Previous work within this research group has highlighted the impact of addition location, addition rate, agitation and scale on the Meta Stable Zone (MSZ). The current research aims to assess the impact of macro, meso and micro mixing times scales on the induction time for the anti-solvent addition crystallization of benzoic acid form an ethanol-water solution. In addition to this the effect of nozzle addition and power law feed profiles on overcoming regions of poor addition (i.e. regions or scales of long mixing time scales) and on optimizing crystallization characteristics such as Metastable Zone Width (MSZW) and chord length distributions (CLDs) have been assessed. Anti-solvent addition crystallizations are mixing sensitive as they rely on the incorporation and blending of two liquids to produce a homogenous system. On scale up the incorporation and efficient blending of the anti-solvent to the bulk solution becomes more difficult, hence they are problematic to scale up. Vessel homogeneity and mixing times scales (macro, meso and micro) are all negatively impacted on scale up, thus leading to fluctuations in product yield / purity and in MSZW and chord length distributions (CLDs) produced. This paper develops a semi-quantitative method for the optimization and scale up of the anti-solvent addition crystallization of benzoic acid from 500 ml to 2L and finally to a 70 L crystallizer. The use of computational fluid dynamics (CFD) for understanding the mechanisms of importance, supersaturation nucleation and growth, is outlined in detail. The combination of this modeling tool with other in-situ tools such as Focused Beam Reflectance Measurement (FBRM), particle dimension characterization, Fourier Transform Infrared spectroscopy (FTIR), for on-line supersaturation and Particle Vision Measurement (PVM), for on-line particle imagery, allow for a more robust and strategic strategy for scale up.

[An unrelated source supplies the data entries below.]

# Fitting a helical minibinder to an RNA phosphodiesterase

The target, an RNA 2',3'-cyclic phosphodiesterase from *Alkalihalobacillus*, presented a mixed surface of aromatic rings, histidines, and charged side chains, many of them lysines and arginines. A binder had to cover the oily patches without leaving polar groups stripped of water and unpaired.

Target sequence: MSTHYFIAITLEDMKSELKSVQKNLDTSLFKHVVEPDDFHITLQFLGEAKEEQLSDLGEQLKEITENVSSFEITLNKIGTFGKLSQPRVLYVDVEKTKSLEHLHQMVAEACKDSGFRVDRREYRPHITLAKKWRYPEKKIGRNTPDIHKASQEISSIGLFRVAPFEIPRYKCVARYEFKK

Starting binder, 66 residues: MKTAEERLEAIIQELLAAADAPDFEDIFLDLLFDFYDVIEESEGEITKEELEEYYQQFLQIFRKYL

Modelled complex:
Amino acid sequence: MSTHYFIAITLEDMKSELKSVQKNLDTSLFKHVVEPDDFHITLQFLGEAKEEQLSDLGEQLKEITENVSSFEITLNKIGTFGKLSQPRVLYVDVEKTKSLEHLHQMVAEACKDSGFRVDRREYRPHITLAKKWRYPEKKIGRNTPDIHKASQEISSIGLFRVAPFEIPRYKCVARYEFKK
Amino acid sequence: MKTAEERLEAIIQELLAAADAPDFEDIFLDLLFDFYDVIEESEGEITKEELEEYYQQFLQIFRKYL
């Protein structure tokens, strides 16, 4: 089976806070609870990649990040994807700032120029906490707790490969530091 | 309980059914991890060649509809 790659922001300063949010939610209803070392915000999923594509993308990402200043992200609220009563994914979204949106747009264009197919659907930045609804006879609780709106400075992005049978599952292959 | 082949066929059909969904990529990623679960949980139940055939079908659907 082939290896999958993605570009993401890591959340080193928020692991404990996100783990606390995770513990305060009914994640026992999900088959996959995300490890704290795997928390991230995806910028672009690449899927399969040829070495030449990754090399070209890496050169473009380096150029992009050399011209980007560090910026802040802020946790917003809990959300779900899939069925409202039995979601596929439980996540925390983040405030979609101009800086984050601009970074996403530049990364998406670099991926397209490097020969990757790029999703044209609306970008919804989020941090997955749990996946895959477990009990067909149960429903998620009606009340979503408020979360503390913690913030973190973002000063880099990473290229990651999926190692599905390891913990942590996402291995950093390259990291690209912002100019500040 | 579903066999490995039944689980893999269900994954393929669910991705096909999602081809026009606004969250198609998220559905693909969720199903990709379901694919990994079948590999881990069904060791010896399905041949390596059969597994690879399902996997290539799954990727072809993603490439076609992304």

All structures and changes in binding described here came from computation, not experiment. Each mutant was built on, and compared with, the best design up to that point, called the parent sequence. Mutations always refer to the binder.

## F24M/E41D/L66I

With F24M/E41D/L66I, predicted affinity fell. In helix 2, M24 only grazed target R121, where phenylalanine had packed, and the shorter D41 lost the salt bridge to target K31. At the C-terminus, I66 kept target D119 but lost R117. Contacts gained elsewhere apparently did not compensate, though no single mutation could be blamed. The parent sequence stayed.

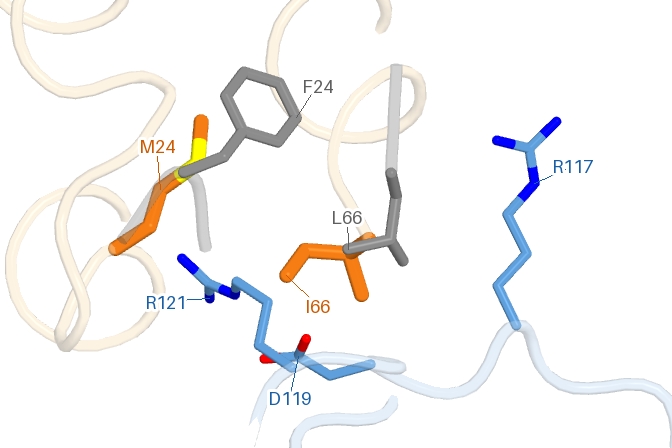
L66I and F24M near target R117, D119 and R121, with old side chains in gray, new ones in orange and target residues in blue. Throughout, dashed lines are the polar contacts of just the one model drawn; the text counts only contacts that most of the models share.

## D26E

The importance of macro, micro and meso-mixing time scales for successful scale up of anti-solvent crystallizations has been identified. Examining the effect of these times scales on premature nucleation events at the 500ml scale, due to excess supersaturation at the feed point, has been studied. The effect of feed point location and feeding mechanism (i.e. feed tube diameter) on macro and meso-mixing time scales have all been assessed for their impact on inconsistent crystallization characteristics, which include fluctuations in the FBRM statistics and premature nucleation events. Overall the dominant time scale for allowing premature and inconsistent chord length distributions (CLDs) was the meso mixing times scale. The effect of the process parameters, outlined above, on this time scale have been examined, thus allowing for problematic regions of addition (i.e. regions of long meso-mixing time scale) to be noted prior to scale up. This increase in process understanding through CFD minimized the experiments required to efficiently scale from a 500ml crystallizer to a 2L and finally to a pilot scale crystallizer of capacity 70L.